▶ [How to complete this task]: Look for the string "Positions" in the data below, and copy each line that holds it.

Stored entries
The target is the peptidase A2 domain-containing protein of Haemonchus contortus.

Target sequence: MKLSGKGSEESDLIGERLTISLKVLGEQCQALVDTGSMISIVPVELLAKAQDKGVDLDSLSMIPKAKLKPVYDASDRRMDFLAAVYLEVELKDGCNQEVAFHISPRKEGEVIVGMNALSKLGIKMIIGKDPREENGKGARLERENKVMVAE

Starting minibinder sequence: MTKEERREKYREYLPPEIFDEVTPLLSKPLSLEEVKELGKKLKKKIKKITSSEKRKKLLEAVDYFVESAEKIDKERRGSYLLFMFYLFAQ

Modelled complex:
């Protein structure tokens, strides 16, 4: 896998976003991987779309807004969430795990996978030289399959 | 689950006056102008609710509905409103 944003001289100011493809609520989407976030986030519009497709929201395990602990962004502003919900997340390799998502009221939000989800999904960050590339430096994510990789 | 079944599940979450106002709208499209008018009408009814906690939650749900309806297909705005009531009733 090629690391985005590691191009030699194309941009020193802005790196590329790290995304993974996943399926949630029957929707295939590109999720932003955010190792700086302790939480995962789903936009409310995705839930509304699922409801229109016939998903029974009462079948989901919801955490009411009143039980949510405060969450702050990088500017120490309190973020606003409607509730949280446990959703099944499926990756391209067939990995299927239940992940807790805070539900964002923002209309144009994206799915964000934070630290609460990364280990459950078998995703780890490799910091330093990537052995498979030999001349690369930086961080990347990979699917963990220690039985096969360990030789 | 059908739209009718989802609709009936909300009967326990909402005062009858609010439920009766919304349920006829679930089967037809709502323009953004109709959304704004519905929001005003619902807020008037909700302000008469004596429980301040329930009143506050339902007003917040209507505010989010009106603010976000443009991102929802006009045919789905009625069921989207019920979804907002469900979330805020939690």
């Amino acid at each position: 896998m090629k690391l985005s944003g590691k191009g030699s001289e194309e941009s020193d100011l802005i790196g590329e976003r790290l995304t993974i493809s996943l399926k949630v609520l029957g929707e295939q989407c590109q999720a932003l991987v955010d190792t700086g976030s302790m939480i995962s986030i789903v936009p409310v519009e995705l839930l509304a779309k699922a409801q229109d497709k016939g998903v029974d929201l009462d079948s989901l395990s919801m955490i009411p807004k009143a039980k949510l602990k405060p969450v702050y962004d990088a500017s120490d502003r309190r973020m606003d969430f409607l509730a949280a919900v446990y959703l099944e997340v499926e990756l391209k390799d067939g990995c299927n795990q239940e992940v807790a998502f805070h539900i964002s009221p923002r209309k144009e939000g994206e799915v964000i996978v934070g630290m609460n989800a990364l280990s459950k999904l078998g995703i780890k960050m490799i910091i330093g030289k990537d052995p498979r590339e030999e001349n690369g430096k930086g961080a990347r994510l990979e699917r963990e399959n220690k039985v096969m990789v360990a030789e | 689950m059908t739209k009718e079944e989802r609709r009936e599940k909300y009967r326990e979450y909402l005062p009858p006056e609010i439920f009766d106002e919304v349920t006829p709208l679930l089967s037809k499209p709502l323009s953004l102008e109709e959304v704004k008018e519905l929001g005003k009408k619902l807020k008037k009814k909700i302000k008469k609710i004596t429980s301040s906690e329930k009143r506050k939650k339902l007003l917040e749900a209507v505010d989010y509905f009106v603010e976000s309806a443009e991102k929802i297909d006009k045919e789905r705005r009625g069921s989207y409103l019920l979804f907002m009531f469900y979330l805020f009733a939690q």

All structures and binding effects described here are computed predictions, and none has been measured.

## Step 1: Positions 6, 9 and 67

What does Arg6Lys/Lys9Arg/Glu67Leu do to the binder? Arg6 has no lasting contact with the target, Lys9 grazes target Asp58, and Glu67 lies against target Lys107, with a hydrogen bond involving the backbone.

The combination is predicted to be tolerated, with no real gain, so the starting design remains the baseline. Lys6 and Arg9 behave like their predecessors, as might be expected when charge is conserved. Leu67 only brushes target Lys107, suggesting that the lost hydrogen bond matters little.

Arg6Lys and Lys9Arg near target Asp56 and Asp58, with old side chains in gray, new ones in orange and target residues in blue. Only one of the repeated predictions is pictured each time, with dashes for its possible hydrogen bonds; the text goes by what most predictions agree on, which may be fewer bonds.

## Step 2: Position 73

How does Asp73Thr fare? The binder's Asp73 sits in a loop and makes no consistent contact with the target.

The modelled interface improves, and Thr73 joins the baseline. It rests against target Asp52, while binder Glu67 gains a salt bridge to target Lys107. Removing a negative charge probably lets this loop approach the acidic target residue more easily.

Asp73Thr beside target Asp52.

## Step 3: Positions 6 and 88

* * *

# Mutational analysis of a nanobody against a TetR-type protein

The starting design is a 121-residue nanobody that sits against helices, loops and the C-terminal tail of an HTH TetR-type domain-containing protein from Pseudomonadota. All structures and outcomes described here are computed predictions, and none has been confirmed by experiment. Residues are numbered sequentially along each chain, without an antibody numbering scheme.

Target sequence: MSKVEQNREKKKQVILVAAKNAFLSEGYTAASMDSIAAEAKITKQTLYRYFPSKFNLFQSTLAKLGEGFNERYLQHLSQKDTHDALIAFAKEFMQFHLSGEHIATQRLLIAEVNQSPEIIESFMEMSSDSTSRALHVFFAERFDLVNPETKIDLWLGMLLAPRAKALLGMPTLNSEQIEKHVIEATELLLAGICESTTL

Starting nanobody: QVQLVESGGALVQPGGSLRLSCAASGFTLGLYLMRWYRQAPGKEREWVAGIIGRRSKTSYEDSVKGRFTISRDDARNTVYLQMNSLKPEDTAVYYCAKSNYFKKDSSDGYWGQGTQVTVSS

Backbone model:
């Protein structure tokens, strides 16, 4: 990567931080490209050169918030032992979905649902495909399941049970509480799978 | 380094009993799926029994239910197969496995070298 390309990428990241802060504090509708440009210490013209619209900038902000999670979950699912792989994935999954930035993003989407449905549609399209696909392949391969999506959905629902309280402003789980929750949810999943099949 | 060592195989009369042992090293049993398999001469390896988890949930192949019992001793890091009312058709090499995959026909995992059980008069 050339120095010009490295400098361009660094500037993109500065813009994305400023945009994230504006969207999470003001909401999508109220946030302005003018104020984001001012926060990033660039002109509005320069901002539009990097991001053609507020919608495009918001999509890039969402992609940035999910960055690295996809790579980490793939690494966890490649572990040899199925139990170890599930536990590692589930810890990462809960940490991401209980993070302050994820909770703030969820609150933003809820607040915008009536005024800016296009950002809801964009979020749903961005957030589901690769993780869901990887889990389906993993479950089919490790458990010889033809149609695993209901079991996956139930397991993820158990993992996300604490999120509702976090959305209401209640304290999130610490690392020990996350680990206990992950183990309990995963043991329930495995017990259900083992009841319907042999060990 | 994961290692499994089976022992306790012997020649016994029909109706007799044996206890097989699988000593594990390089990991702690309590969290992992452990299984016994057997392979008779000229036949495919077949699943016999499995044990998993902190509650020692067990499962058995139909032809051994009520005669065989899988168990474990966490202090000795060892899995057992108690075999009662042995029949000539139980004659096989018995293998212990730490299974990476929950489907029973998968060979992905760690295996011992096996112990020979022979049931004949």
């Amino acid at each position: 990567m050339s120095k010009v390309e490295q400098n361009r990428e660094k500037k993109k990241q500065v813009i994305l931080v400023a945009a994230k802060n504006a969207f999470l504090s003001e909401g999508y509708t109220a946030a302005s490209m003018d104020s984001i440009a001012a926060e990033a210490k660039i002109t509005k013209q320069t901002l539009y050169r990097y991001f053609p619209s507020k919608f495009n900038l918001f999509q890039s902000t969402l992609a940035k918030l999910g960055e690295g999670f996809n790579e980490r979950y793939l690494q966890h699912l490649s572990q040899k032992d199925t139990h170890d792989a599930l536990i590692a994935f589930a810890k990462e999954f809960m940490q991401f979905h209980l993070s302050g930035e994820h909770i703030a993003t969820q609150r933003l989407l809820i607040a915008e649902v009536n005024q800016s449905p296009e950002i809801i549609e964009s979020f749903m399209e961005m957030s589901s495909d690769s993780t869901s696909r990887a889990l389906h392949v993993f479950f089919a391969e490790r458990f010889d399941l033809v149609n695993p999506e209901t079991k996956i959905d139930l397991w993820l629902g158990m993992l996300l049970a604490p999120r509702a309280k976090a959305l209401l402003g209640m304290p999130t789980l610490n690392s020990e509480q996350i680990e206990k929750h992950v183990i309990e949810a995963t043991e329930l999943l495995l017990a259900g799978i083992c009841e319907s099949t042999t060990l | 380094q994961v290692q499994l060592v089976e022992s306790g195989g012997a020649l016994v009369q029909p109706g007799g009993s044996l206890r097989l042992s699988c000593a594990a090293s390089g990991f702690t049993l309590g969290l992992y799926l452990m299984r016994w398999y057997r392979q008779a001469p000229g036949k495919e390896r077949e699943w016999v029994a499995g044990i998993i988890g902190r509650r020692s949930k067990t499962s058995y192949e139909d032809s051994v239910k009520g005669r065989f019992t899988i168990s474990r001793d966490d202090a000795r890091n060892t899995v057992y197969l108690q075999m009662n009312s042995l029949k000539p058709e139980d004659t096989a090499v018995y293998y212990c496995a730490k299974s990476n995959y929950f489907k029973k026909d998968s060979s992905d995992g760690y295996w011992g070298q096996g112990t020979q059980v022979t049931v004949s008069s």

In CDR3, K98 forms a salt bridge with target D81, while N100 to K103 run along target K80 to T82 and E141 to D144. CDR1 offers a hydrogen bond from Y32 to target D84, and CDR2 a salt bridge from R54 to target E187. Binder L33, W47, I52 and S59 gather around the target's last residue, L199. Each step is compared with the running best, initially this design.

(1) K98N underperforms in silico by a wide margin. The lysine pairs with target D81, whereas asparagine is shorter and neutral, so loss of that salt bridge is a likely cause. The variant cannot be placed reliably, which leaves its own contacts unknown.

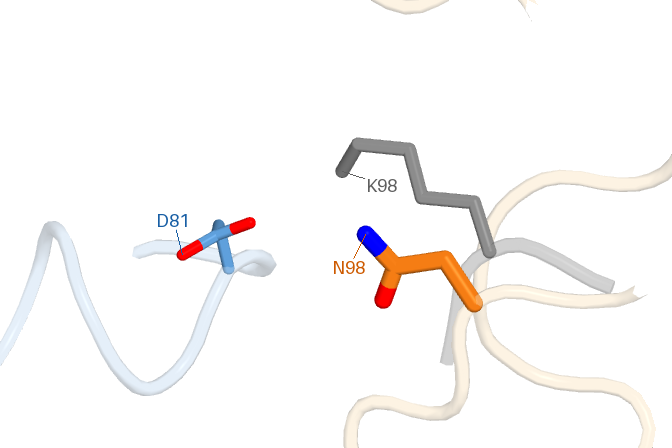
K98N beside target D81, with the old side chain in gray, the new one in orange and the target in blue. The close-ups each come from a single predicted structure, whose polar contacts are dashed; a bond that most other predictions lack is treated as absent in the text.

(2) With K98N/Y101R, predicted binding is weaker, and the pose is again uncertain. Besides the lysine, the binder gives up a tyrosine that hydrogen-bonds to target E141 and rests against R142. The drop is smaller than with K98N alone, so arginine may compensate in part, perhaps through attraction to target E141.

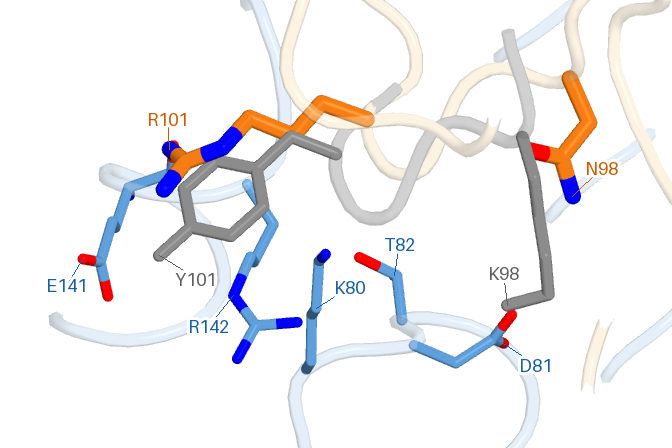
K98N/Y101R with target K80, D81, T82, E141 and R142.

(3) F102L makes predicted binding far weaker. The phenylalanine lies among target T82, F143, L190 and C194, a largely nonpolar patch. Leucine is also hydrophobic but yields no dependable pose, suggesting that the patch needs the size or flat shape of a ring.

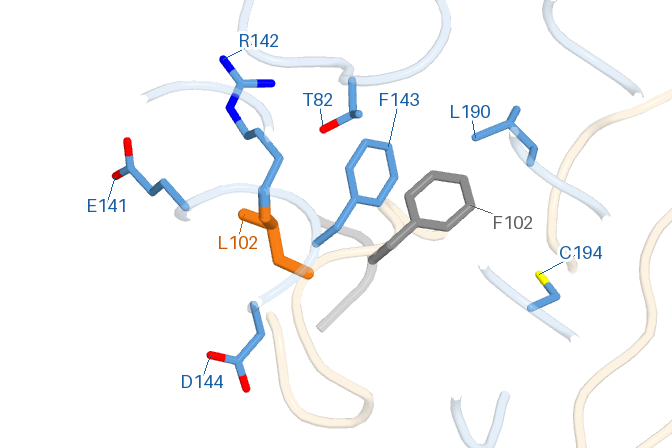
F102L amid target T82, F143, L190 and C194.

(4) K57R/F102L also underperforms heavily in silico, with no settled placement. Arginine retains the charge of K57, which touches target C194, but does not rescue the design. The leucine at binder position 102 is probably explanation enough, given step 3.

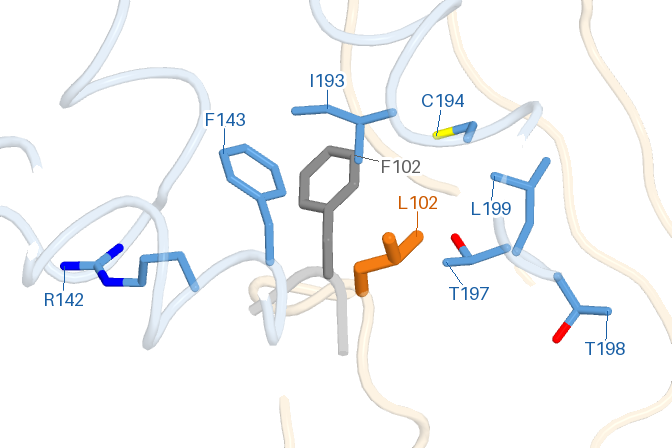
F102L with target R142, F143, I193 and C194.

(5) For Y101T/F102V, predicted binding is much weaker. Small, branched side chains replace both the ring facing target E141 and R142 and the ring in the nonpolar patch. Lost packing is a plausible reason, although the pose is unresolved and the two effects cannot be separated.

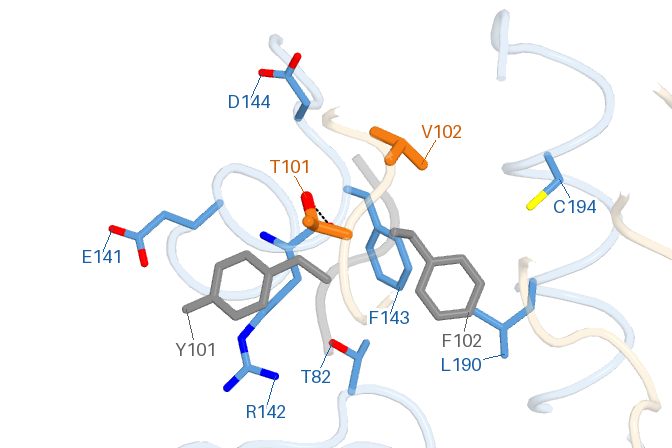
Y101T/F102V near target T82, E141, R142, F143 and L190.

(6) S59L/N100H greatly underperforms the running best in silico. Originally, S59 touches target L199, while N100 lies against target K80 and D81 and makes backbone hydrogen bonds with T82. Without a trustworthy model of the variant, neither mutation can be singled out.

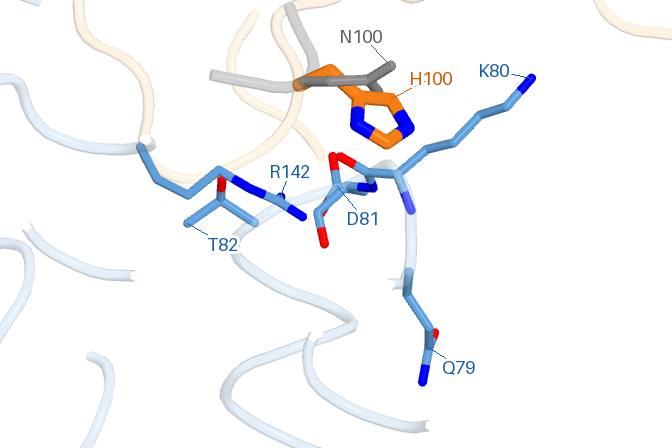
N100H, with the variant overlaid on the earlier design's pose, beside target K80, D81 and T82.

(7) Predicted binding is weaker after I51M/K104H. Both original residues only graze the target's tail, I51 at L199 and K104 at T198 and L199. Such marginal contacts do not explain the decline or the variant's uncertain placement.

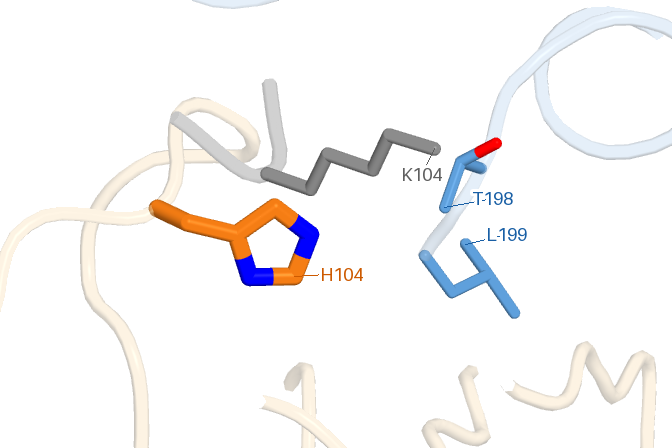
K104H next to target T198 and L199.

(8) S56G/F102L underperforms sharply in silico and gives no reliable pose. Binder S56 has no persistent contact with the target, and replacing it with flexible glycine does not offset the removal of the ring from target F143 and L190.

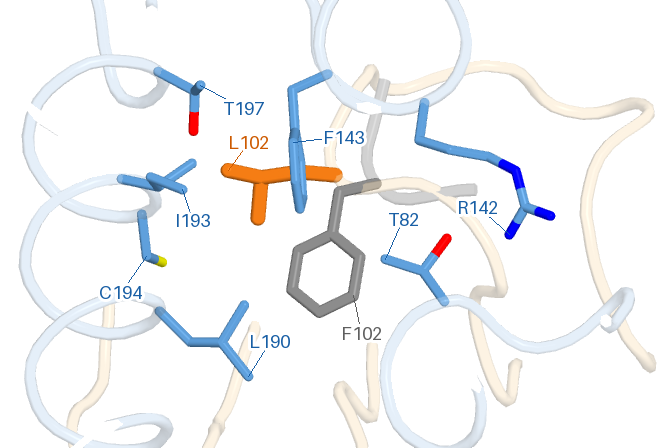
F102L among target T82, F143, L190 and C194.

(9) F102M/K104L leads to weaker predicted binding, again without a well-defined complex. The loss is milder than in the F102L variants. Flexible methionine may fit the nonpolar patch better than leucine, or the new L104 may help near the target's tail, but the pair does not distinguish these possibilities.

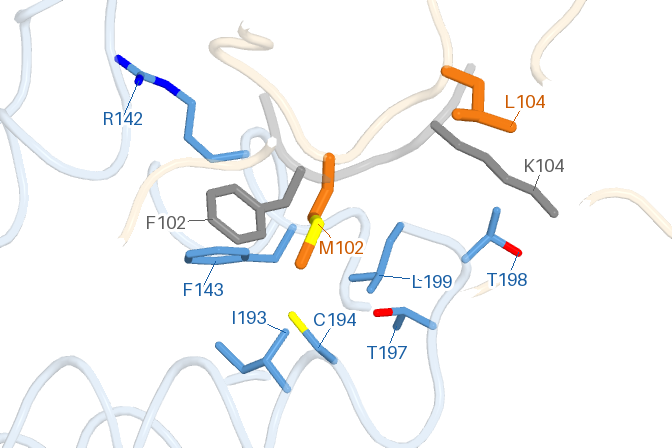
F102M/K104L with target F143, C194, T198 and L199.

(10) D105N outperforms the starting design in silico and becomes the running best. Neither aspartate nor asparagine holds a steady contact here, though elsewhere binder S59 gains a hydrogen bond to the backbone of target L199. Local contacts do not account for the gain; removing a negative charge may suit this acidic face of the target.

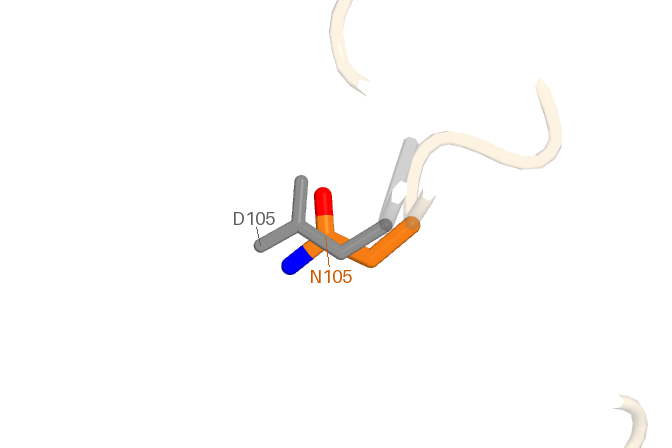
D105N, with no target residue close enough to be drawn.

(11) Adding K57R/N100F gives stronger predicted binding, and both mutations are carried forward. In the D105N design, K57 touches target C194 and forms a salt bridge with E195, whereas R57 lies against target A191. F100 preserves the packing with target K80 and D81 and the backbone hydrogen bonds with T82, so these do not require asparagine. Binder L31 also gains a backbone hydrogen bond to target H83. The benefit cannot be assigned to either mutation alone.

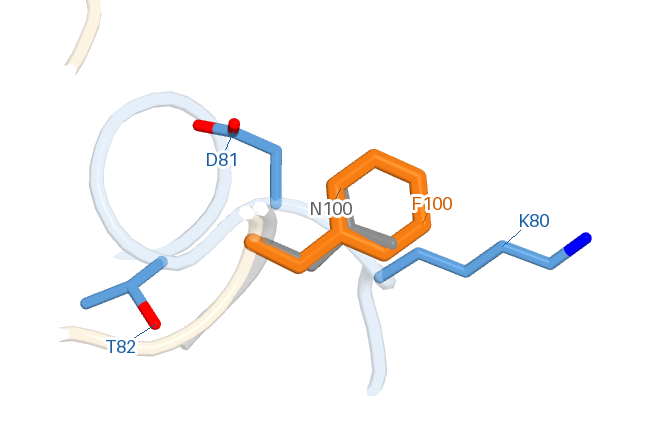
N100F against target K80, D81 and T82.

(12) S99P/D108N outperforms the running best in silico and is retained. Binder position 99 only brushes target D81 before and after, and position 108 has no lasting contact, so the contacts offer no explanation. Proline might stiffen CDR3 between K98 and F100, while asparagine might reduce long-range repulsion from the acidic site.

▶ [Exercise result]:
## Step 1: Positions 6, 9 and 67
## Step 3: Positions 6 and 88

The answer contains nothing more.